Of course, conspiracy theories are all the more unsavoury when they are connected to claims made by or about a specific ethnic or religious group. So when anti-Zionists write about the propaganda activities of the Israeli government, this is seen not simply as conspiratorial but also racist by perpetuating the well-trodden myth of Jews acting in concert to protect their own interests. It’s as if Jewish people, unlike other groups, never organise amongst themselves because to suggest that they do inevitably reproduces antisemitic tropes.
That would certainly be true in relation to false claims that ‘Jews control the media’ or that ‘a Jewish cabal sits at the top of the world’s financial institutions’. Such claims should be wholeheartedly condemned. But it is rather more difficult to dismiss the run-of-the-mill strategic communications that is undertaken by all governments, including that of Israel.
What are we to make, for example, of the work of the Israeli Ministry of Strategic Affairs founded in 2006 to promote the Israeli state’s foreign policy objectives and now overseen by a former intelligence officer? According to a report in Haaretz, in October 2015 the Ministry was handed responsibility to ‘guide, coordinate and integrate the activities of all the ministers and the government and of civil entities in Israel and abroad on the subject of the struggle against attempts to delegitmize Israel and the boycott movement.’ Now this is not a unique portfolio and there are similar bodies elsewhere, for example the Coalition Communications Cell designed to combat IS or the Research, Information and Communications Unit based in the Home Office, because strategic communications is an essential part of the contemporary political battleground employing many thousands of people. It is not conspiratorial to argue that Israeli spooks might be engaged in attempts to delegitimise Jeremy Corbyn when, as Haaretz puts it, the Ministry’s ‘leading figures appear to see themselves as the heads of a public affairs commando unit engaged in multiple fronts, gathering and disseminating information about people they define as “supporters of the delegitimization of Israel”.’

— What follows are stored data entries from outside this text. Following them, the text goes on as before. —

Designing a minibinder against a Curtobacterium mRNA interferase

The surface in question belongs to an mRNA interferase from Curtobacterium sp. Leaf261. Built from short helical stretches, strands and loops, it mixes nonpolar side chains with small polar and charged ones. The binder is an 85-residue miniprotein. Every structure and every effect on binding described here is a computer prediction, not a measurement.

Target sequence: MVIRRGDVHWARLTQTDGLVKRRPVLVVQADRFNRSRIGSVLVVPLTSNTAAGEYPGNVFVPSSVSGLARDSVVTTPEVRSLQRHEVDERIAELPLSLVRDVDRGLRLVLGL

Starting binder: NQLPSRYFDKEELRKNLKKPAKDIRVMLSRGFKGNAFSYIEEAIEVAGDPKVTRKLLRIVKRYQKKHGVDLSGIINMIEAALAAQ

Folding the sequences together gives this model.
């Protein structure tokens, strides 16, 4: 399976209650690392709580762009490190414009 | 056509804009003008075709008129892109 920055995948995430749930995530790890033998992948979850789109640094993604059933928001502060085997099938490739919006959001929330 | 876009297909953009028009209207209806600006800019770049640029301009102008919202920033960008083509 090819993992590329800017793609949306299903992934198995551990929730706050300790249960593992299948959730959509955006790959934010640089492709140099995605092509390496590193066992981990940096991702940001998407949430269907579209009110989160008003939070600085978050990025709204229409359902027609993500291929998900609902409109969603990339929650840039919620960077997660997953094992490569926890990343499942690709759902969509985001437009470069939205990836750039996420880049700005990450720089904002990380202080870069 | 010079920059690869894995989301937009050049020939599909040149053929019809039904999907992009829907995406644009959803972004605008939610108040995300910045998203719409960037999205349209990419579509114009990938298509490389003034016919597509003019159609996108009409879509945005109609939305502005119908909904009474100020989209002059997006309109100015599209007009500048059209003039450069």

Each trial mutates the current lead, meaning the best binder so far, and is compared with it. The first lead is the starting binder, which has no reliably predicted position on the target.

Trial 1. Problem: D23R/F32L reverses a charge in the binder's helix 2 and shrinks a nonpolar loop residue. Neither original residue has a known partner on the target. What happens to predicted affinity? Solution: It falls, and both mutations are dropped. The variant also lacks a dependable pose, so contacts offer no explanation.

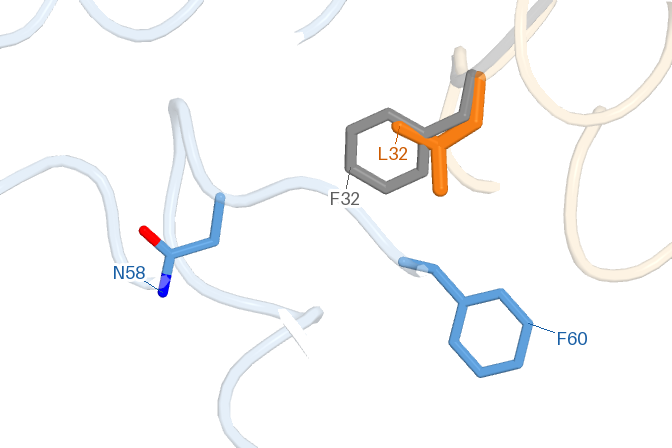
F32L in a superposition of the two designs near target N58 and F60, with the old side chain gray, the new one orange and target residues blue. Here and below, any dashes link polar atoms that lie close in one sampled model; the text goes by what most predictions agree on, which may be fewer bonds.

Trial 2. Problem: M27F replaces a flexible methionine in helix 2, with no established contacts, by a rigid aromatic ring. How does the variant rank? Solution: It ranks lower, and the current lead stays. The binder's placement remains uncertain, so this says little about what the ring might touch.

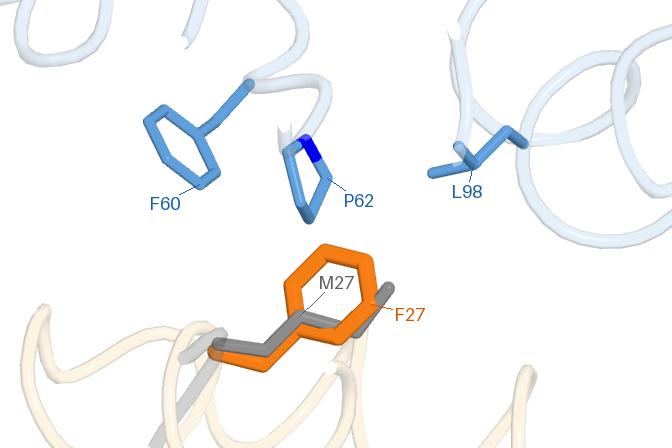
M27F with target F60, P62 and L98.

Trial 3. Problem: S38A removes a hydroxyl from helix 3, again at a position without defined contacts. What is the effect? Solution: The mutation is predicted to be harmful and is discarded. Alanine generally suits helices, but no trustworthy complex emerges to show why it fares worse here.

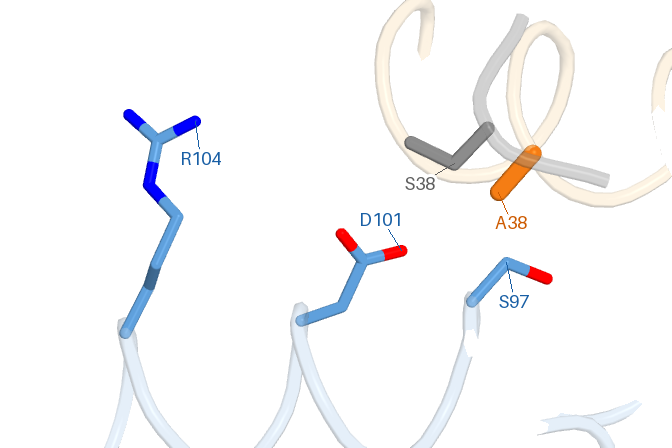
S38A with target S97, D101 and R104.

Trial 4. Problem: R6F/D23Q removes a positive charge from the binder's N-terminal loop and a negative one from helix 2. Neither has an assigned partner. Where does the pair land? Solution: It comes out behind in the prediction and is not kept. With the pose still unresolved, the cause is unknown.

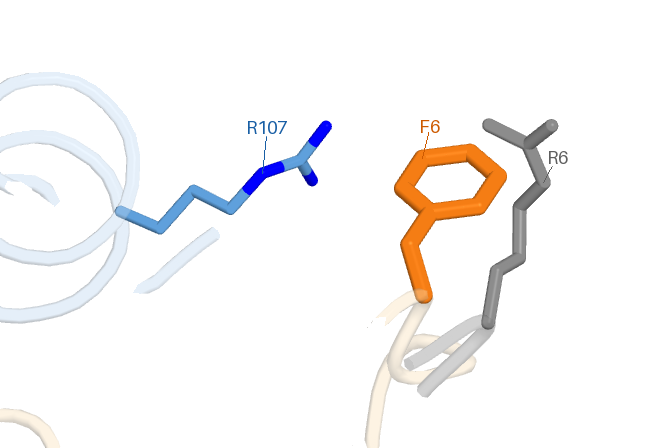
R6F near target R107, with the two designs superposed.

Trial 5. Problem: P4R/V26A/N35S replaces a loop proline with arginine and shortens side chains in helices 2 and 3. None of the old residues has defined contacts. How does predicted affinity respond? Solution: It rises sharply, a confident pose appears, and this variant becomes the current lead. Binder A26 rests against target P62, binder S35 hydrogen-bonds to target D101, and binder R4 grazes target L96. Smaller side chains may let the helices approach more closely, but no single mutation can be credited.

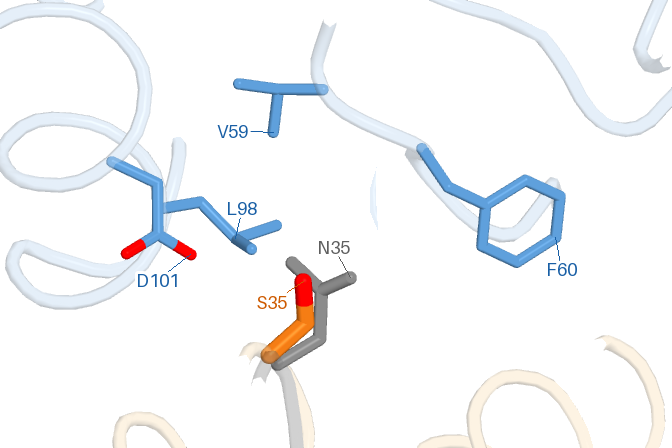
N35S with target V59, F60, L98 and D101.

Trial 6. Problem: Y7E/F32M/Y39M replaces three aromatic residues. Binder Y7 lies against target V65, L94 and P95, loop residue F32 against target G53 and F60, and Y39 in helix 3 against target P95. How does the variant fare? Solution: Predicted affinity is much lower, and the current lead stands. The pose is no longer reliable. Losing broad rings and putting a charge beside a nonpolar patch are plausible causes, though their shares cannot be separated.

In fact the desire to ridicule (or to dismiss as ‘racist’) the notion that powerful bodies might be organising to discredit their enemies and to reinforce their own credibility is simply a way of letting power off the hook. States have long established comprehensive systems of misinformation and disinformation that rely on intermediate agents, including for example editors, politicians and academics, to circulate and re-purpose this material. These apparatuses both pre-date and are galvanised by today’s ‘fake news’ platforms but they are not the simply the product of conspiratorial imaginations.
Some sixty years ago, the sociologist C. Wright Mills talked about the ‘interlocking directorate’ of political, military and economic interests that constituted a ‘power elite’ at the top of US society. This is far from a comfortable and predictable consensus – indeed the power elite reflects a volatile and unstable set of interests – but it is one that is nevertheless determined to overcome differences in pursuit of shared aims where they exist. Those who reject out of hand as mere ‘conspiracy’ the concerted attempts of elites – whether in the US, Russia, China, the UK or Israel – to guard their power and to undermine their foes are either naïve, or as seems more likely in the current campaign to discredit the Labour leader, utterly disingenuous.
Des Freedman is Professor of Media and Communications in the Department of Media and Communications at Goldsmiths, University of London. He is the author of 'The Contradictions of Media Power' (Bloomsbury 2014), co-editor of 'The Assault on Universities: A Manifesto for Resistance' (Pluto 2011), Vice-President of Goldsmiths UCU and former Chair of the Media Reform Coalition.